Third, what does under the fig tree mean?  When Nathanael, the blessing from God who is sincere about searching for and living for God and his kingdom, asks Jesus how he knows who he is, Jesus tells him that before Philip called Nathanael, before Philip summonsed Nathanael to come and follow Jesus, Jesus saw him under the fig tree.  “Sitting under one’s own vine and fig tree” was a common phrase in ancient Israel.  It symbolized well-being or shalom due to the blessings of God.
The prophet Micah used this phrase when speaking about the coming kingdom of God.  “In the last days the mountain of the LORD's temple will be established as chief among the mountains; it will be raised above the hills, and peoples will stream to it.  Many nations will come and say, ‘Come, let us go up to the mountain of the LORD, to the house of the God of Jacob. He will teach us his ways, so that we may walk in his paths.’ The law will go out from Zion, the word of the LORD from Jerusalem.  He will judge between many peoples and will settle disputes for strong nations far and wide. They will beat their swords into ploughshares and their spears into pruning hooks. Nation will not take up sword against nation, nor will they train for war anymore.  Every man will sit under his own vine and under his own fig tree, and no one will make them afraid, for the LORD Almighty has spoken.  All the nations may walk in the name of their gods; we will walk in the name of the LORD our God for ever and ever.  "In that day," declares the LORD, ‘I will gather the lame; I will assemble the exiles and those I have brought to grief.  I will make the lame a remnant, those driven away a strong nation.
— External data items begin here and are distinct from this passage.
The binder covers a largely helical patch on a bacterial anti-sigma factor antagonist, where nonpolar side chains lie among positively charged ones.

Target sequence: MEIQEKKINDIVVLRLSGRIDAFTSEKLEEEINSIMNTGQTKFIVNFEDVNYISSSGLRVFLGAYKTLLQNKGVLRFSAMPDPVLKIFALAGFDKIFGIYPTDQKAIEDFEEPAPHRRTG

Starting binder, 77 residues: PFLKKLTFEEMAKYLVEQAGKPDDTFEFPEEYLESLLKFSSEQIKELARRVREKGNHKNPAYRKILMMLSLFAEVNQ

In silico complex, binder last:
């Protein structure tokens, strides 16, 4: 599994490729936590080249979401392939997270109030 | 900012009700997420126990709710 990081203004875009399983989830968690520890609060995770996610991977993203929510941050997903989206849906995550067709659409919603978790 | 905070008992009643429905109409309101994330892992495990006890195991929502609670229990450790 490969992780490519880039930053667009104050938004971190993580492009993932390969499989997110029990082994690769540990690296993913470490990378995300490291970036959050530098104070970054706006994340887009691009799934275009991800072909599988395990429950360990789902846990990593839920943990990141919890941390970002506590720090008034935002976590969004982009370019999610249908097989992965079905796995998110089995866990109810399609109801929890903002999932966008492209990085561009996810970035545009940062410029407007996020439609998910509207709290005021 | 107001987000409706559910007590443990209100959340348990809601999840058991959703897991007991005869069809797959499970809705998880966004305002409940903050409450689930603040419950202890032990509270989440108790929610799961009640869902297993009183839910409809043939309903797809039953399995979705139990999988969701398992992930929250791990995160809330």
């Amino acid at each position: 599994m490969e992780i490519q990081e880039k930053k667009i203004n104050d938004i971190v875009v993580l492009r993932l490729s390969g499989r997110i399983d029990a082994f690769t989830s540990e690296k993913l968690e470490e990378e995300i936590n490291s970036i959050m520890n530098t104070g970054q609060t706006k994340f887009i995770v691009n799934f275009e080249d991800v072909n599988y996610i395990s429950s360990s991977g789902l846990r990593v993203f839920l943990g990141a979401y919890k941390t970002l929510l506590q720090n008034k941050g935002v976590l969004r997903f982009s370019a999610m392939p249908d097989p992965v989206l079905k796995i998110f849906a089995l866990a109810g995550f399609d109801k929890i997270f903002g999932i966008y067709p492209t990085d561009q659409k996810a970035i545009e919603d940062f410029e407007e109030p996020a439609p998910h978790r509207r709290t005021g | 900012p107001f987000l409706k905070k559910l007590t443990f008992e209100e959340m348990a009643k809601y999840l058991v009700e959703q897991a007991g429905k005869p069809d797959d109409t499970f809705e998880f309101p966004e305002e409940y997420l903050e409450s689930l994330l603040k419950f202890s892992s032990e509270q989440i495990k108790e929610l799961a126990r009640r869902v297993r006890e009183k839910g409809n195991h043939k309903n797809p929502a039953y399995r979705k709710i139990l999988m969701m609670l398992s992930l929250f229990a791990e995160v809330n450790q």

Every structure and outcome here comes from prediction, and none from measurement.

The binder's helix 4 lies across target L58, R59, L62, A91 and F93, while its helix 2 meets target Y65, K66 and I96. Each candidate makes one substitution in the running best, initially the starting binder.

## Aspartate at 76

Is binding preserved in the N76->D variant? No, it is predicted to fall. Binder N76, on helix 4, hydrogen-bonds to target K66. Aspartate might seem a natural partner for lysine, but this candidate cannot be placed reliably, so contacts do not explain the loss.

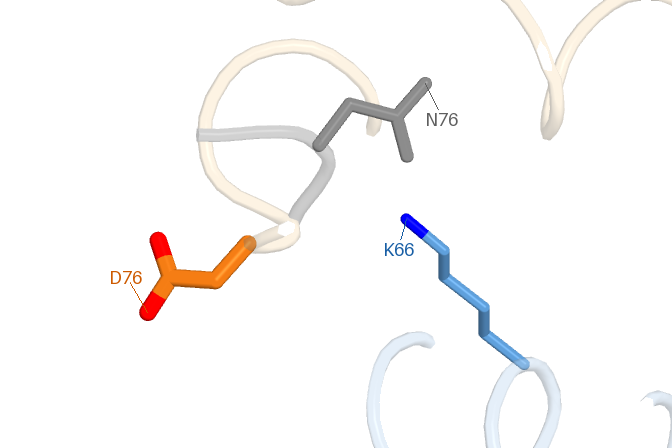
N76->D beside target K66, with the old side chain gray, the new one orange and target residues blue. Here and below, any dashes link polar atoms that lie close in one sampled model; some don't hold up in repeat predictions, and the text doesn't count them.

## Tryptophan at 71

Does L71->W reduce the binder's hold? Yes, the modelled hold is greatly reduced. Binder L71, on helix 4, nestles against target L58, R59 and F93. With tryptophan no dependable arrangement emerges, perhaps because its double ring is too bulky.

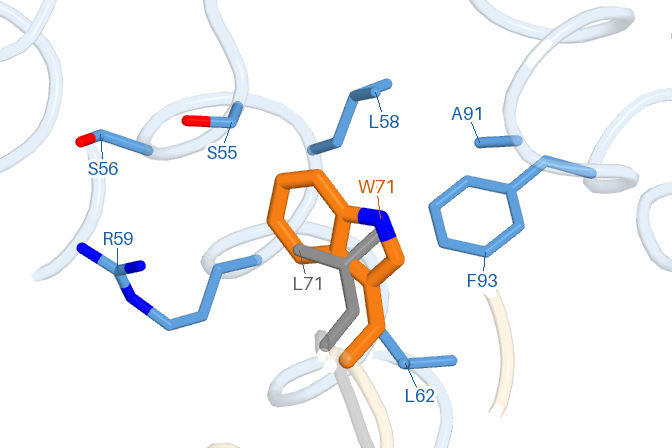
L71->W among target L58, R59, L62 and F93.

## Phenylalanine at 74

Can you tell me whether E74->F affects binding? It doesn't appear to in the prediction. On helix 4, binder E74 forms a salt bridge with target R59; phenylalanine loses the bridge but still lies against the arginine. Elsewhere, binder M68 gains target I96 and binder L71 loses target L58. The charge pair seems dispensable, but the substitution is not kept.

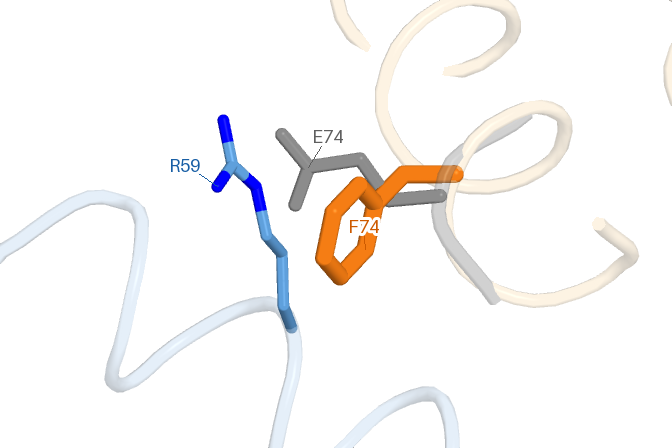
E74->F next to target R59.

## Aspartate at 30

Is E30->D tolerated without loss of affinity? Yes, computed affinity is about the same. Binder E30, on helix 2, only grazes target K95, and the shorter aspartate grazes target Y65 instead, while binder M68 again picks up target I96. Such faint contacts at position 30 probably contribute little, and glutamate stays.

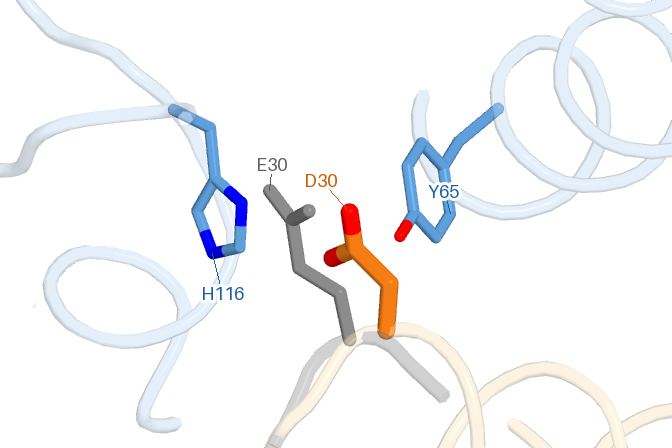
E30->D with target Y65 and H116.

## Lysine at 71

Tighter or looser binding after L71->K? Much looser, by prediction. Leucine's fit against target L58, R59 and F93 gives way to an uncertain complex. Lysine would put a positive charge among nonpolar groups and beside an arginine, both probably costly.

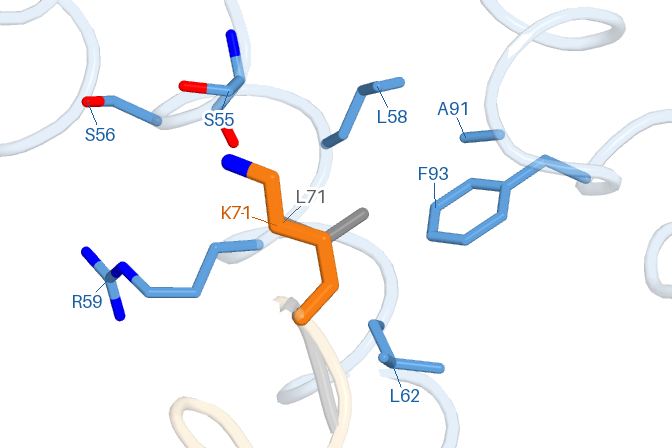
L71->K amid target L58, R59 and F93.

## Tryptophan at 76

The LORD will rule over them in Mount Zion from that day and forever’” (Jn. 4:1-7).
By using this symbolic phrase, Jesus indicated to Nathanael that he knew this deep desire of Nathanael’s for the Lord to come and establish his kingdom and that Philip’s calling Nathanael to come to Jesus was its fulfillment.  Nathanael hears this as Truth and responds immediately with the confession, “Rabbi, you are the Son of God; you are the king of Israel.”  He knows that Jesus is the Christ, the Messiah, the Son of the living God come to fulfill God’s promise to Israel to establish his kingdom.  Nathanael, the blessing from God who is sincere about searching for and living for God and his kingdom, has now found himself in the presence of the Messiah.
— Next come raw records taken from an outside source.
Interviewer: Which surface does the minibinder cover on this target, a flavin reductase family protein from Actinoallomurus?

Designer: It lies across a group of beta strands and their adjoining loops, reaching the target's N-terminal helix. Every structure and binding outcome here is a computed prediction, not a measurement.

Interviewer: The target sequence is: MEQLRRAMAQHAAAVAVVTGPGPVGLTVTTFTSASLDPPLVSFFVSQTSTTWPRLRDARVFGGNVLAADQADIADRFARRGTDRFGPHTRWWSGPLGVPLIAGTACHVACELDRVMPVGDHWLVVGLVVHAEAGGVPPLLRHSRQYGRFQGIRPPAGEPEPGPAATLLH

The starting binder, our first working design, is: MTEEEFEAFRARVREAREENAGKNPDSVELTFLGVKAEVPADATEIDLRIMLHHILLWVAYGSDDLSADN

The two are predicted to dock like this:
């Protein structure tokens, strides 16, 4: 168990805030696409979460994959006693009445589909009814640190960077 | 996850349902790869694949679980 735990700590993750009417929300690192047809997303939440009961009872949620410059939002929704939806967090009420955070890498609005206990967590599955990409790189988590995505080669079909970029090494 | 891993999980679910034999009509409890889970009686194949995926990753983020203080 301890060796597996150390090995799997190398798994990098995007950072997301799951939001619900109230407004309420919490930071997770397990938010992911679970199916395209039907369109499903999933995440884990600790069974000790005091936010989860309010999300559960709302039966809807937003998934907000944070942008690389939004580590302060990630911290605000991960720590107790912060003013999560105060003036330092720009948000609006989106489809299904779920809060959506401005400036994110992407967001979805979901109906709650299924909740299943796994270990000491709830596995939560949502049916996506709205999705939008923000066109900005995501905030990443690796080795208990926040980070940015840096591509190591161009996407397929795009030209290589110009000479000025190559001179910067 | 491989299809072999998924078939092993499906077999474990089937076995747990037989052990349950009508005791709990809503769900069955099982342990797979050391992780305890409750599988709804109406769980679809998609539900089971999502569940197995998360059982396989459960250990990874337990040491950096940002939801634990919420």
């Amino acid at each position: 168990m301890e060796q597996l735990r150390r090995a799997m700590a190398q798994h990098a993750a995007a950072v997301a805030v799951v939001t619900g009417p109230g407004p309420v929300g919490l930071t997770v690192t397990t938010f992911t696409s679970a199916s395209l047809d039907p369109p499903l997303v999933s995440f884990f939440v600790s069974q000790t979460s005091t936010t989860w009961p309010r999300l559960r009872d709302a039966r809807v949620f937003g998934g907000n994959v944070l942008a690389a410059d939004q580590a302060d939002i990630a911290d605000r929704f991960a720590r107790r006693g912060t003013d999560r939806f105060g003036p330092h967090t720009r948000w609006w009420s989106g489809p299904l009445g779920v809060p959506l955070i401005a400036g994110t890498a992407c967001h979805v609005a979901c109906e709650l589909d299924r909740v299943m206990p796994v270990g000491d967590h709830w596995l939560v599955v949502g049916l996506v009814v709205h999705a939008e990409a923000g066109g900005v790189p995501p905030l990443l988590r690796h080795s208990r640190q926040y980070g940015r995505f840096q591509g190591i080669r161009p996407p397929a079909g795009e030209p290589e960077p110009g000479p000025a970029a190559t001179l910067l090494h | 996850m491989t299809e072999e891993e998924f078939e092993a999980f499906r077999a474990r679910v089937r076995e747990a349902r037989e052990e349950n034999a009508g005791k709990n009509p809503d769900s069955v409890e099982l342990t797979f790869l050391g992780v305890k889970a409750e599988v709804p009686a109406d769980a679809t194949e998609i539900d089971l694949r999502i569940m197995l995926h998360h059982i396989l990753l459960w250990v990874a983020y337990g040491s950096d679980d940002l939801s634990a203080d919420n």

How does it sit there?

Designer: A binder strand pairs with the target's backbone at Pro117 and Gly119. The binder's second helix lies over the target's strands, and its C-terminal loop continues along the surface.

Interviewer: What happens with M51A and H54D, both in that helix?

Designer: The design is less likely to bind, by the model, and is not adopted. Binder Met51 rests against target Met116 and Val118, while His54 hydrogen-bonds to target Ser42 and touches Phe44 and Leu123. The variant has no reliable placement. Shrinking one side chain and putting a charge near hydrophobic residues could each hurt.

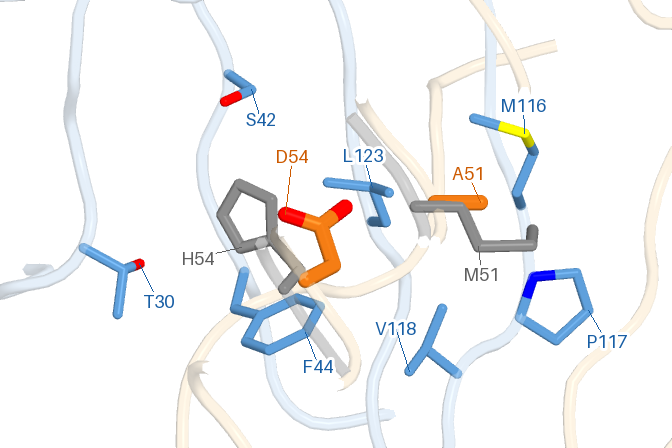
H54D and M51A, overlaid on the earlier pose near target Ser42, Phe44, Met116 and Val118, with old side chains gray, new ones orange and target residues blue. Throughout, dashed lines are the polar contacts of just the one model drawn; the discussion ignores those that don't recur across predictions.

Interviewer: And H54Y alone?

The fourth image is that of angels ascending and descending on the Son of Man alludes to the dream the patriarch Jacob had while fleeing from his brother Esau.  In this dream Jacob saw a ladder from earth to heaven with the angels of God going up and coming down on it.  Above the ladder stood the LORD God who made to him the promise that he had made to both Abraham and Isaac.  When Jacob woke up he thought the place was the house of God and the gate to heaven.  So, he names the place Bethel meaning the house of God for he had met there his Lord, his God, the God of his father. 
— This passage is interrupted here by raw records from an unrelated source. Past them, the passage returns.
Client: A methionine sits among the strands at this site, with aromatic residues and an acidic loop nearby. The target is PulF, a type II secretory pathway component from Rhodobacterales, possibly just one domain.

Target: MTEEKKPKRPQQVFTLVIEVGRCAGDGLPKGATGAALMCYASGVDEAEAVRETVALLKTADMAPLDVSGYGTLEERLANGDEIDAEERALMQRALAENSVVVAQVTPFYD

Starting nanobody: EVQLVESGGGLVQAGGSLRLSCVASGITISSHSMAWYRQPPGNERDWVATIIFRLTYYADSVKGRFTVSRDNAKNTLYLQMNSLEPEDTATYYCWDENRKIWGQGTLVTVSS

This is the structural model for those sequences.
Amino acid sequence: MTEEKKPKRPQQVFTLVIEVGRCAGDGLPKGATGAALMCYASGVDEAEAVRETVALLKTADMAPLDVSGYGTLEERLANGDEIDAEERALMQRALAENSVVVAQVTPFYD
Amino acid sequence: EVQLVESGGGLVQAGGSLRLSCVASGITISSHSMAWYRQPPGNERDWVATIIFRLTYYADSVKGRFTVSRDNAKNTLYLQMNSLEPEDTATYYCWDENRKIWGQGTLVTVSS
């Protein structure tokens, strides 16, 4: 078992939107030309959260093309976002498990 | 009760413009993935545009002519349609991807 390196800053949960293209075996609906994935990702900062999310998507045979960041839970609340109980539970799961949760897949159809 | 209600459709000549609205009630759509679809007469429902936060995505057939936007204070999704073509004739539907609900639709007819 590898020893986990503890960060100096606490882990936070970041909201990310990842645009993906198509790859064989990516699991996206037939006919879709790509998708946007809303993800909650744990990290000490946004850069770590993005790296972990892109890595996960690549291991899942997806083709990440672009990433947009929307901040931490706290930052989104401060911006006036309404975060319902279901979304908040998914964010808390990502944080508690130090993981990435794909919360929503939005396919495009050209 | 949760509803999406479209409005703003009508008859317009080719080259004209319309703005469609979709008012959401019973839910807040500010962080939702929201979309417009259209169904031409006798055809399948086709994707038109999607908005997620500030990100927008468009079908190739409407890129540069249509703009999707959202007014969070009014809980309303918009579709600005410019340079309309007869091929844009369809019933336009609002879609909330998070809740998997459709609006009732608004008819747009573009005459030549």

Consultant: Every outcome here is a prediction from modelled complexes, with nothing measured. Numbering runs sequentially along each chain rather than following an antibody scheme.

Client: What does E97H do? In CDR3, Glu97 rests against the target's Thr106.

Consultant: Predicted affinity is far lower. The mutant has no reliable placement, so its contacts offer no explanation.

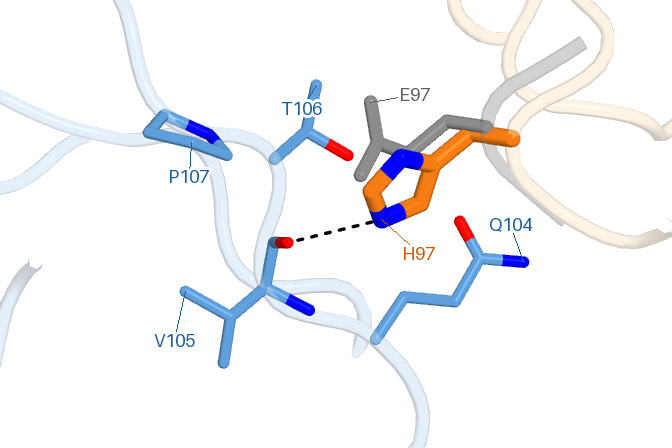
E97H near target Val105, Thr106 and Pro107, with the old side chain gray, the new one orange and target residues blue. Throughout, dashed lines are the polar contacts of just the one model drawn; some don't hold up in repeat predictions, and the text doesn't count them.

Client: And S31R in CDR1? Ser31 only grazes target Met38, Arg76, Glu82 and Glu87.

So, with this allusion to Jacob’s dream Jesus is telling Nathanael that it is not such a great thing that he believes Jesus to be the Messiah.  Rather, Nathanael is going to see, is going to know that Jesus is God with us.  Jesus is Bethel, the house of God.  Jesus is the gate to God.  Jesus is the LORD God himself with his people.  Nathanael, the blessing from God who is sincere about searching for and living for God and his kingdom and who has now found himself in the presence of the Messiah is going to see in no uncertain terms that Jesus is the LORD God become human flesh and the way to God himself.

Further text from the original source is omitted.